Following the concepts from Bishop’s Deep Learning: Foundations and Concepts (link), we have chosen to test three types of deep autoencoders: a baseline autoencoder, sparse autoencoders, and denoising autoencoders. Both sparse and denoising autoencoders are relatively simple to implement and aim to learn more generalized representations of the data.

Autoencoders Overview

An autoencoder can be understood as two distinct mapping functions. The first function, $F_1$, is the encoder, which maps an input of size $D$ to a latent space of size $M$. The second function, $F_2$​, is the decoder, which performs the inverse mapping, reconstructing the original high-dimensional input from the latent space. In the case of neural networks, these encoder and decoder functions consist of layers of neurons interspersed with non-linear activation functions. Using neural networks allows us to capture non-linear structures in the data, something traditional methods like PCA (Principal Component Analysis) cannot do.

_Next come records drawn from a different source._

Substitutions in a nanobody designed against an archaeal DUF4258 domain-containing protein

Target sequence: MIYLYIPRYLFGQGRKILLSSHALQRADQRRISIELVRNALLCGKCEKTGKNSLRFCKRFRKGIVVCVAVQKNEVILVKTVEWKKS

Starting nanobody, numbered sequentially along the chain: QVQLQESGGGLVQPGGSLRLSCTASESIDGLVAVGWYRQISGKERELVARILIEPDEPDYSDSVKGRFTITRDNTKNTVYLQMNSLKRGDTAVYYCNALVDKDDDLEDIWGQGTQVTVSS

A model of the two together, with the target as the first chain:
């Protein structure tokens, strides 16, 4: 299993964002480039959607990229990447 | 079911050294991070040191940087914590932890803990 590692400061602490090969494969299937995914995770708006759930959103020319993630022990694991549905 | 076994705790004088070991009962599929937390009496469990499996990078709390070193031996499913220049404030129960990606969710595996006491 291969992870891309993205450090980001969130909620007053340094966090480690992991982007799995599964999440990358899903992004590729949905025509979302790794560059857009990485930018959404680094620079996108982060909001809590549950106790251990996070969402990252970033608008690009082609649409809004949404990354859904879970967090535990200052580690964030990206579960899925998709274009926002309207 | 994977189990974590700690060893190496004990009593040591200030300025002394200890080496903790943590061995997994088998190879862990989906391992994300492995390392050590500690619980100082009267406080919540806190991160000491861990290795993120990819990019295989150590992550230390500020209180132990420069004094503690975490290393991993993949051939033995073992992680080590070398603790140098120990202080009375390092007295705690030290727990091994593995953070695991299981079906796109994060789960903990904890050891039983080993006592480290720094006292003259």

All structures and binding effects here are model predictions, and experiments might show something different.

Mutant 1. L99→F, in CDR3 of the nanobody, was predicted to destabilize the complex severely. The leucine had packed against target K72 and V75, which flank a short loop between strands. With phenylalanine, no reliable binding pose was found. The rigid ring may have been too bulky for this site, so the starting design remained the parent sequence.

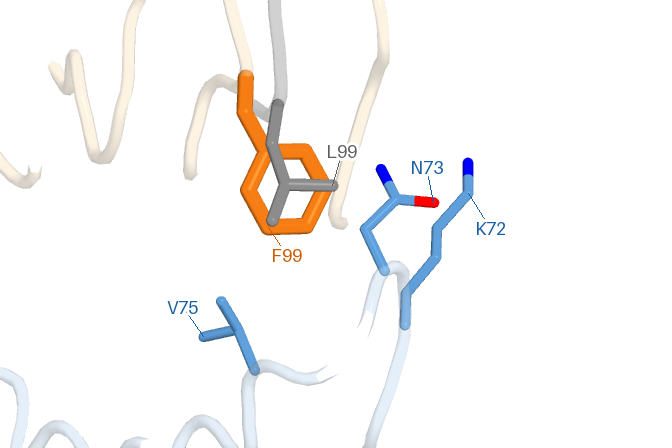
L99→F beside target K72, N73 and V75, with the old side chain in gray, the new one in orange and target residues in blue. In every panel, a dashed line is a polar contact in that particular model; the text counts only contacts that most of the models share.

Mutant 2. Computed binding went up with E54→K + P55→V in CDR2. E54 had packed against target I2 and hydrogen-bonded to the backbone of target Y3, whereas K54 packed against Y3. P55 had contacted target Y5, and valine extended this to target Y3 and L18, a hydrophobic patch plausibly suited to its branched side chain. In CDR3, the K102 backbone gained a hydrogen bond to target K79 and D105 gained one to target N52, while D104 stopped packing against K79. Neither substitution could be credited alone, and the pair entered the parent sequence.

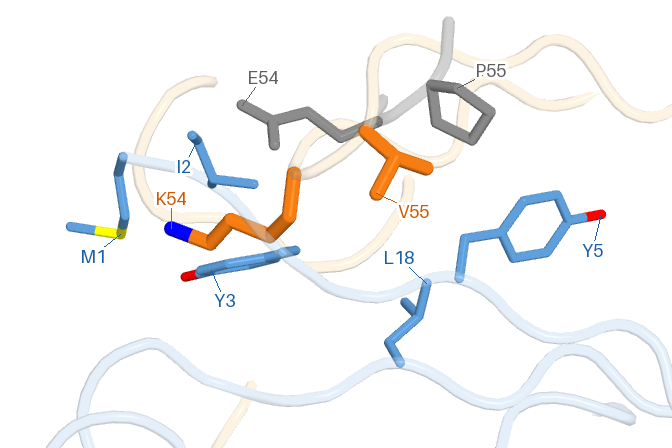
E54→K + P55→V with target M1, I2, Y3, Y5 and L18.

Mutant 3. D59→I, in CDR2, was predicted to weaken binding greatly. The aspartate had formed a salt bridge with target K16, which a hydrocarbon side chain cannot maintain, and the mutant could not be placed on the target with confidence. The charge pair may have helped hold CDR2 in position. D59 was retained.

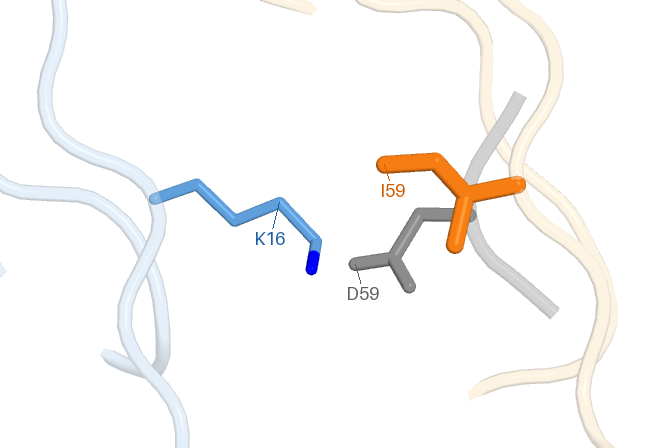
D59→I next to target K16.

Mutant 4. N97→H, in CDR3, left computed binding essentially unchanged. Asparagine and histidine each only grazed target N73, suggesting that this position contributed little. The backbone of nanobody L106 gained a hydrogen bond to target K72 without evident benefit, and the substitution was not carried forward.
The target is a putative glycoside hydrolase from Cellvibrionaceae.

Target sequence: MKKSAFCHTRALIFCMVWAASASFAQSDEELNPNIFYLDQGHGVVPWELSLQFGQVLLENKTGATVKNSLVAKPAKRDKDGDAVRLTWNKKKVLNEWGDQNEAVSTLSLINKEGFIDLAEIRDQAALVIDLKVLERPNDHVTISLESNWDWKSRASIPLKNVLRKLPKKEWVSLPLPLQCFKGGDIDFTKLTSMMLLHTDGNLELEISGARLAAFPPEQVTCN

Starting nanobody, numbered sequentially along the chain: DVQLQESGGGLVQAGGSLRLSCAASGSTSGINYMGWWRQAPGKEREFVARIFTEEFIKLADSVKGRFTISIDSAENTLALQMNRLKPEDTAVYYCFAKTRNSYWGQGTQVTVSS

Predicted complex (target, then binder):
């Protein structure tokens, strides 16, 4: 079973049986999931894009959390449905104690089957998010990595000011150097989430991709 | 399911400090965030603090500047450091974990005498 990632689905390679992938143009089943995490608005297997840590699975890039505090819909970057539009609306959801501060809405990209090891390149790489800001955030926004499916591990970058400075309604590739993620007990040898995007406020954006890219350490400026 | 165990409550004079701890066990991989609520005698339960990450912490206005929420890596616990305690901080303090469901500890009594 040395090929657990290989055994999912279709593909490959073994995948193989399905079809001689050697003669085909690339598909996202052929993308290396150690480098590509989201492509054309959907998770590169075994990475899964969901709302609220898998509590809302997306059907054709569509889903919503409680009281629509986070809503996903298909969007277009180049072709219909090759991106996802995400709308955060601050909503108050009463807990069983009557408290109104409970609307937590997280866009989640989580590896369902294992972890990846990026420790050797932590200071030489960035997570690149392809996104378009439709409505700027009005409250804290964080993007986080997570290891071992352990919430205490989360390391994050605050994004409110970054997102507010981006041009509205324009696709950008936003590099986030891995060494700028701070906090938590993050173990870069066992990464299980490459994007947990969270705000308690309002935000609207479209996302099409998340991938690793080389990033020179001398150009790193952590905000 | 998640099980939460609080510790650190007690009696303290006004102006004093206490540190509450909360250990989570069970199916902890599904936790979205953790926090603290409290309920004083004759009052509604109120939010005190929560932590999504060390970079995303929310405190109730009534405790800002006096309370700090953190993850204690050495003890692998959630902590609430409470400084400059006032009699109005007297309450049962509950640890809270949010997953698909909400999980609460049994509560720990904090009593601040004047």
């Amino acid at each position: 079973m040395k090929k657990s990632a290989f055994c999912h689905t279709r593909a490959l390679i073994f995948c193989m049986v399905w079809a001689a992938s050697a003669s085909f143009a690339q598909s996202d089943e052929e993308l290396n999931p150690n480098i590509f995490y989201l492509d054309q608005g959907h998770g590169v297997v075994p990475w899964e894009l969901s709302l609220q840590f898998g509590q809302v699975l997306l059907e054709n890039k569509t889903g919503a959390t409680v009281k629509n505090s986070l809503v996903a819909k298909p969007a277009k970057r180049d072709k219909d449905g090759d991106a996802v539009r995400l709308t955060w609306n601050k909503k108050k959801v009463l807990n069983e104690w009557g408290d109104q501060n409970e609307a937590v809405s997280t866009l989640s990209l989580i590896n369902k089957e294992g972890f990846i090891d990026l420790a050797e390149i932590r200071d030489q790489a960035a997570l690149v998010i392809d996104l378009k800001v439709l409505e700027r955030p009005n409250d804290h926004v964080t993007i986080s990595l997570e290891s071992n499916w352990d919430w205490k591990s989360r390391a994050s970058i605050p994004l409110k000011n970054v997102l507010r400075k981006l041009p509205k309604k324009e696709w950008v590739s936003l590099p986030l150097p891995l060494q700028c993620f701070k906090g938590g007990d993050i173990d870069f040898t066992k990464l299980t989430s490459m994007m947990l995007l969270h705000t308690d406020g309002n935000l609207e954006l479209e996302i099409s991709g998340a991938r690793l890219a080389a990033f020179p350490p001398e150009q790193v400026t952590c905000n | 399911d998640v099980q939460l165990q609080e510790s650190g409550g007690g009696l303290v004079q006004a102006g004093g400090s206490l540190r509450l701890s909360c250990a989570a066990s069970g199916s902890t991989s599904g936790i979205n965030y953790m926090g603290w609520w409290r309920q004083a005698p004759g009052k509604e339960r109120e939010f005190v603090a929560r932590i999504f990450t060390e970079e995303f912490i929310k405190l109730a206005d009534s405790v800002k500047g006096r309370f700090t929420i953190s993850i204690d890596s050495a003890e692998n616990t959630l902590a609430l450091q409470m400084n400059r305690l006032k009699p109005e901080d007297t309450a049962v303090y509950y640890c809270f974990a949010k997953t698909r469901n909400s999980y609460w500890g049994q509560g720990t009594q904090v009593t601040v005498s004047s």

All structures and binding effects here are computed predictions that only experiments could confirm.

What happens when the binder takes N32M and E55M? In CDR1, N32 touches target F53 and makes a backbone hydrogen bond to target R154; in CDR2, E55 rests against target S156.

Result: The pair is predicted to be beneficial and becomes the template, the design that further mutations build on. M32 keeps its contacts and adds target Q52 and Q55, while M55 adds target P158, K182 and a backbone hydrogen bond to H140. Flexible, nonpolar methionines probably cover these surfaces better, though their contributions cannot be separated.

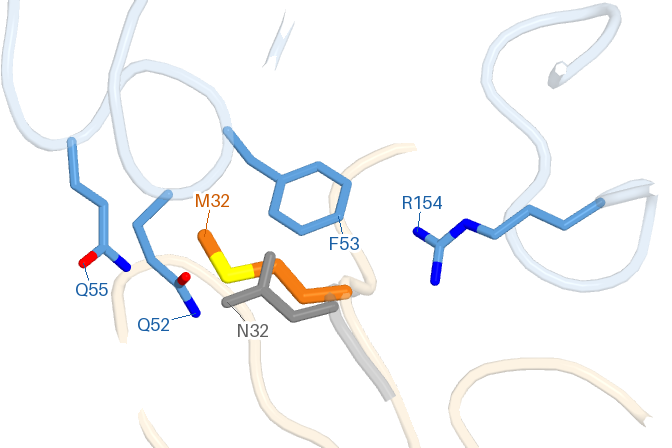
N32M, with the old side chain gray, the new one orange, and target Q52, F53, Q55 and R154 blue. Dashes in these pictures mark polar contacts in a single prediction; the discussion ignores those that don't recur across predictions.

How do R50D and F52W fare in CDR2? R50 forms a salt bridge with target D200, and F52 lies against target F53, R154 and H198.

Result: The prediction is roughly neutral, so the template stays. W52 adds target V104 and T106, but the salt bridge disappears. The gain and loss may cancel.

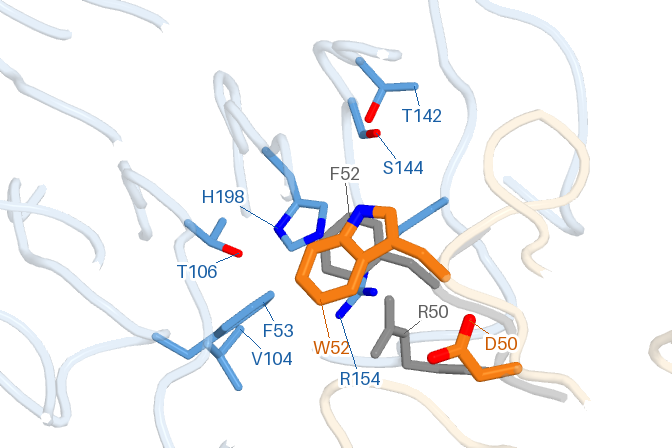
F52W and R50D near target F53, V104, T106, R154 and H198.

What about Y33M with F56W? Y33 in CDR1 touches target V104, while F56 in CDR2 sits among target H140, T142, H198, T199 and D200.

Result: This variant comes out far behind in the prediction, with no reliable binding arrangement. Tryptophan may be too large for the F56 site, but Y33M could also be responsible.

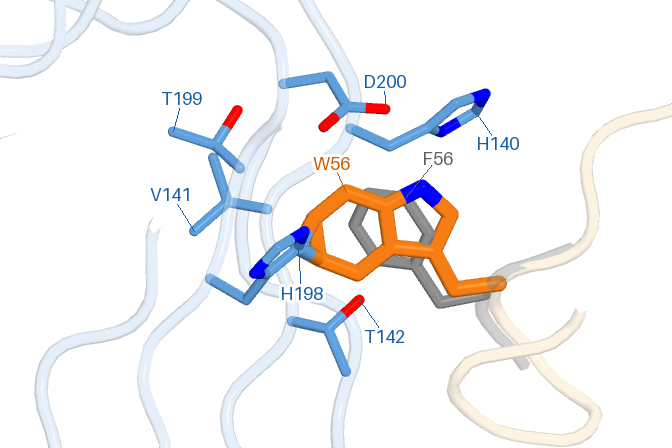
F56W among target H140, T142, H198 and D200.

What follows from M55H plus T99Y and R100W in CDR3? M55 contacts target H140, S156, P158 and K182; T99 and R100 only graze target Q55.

The way we train a Deep Autoencoder is by using backpropagation over the Mean Squared Loss

\[\begin{equation} E(w) = \frac{1}{2} \sum_{n=1}^N ||\Phi(x_n, w) - x_n||^2 \label{eq:msel} \end{equation}\]

where $\Phi$ is the autoencoder parameterized with weights $w$, and $x_n$. This loss is usually called Reconstruction Loss in image reconstruction.

In the case of images, autoencoders can often compress the data into a lower-dimensional representation because of the redundancy in pixel arrangements. For instance, when dealing with handwritten digits, there is a structured pattern to the way numbers are written. This means that less information needs to be stored since much of the pixel information is redundant.

Fig 1: Typical architecture for Deep Autoencoder (link)

Sparse Autoencoders

In the context of neural networks, a sparse representation means that only a small number of neurons in the latent space are “active” (i.e., have non-zero values) for a given input. In other words, for each input, most of the latent neurons remain “off” (outputting values close to zero), while only a few are “on.” There are several ways to enforce sparsity in the latent representation, but one of the simplest methods is to apply L1 regularization to the latent vector. This involves adding a component to the loss function that is proportional to the sum of the absolute values of the elements in the latent vector, as shown in equation \eqref{eq:sparse}.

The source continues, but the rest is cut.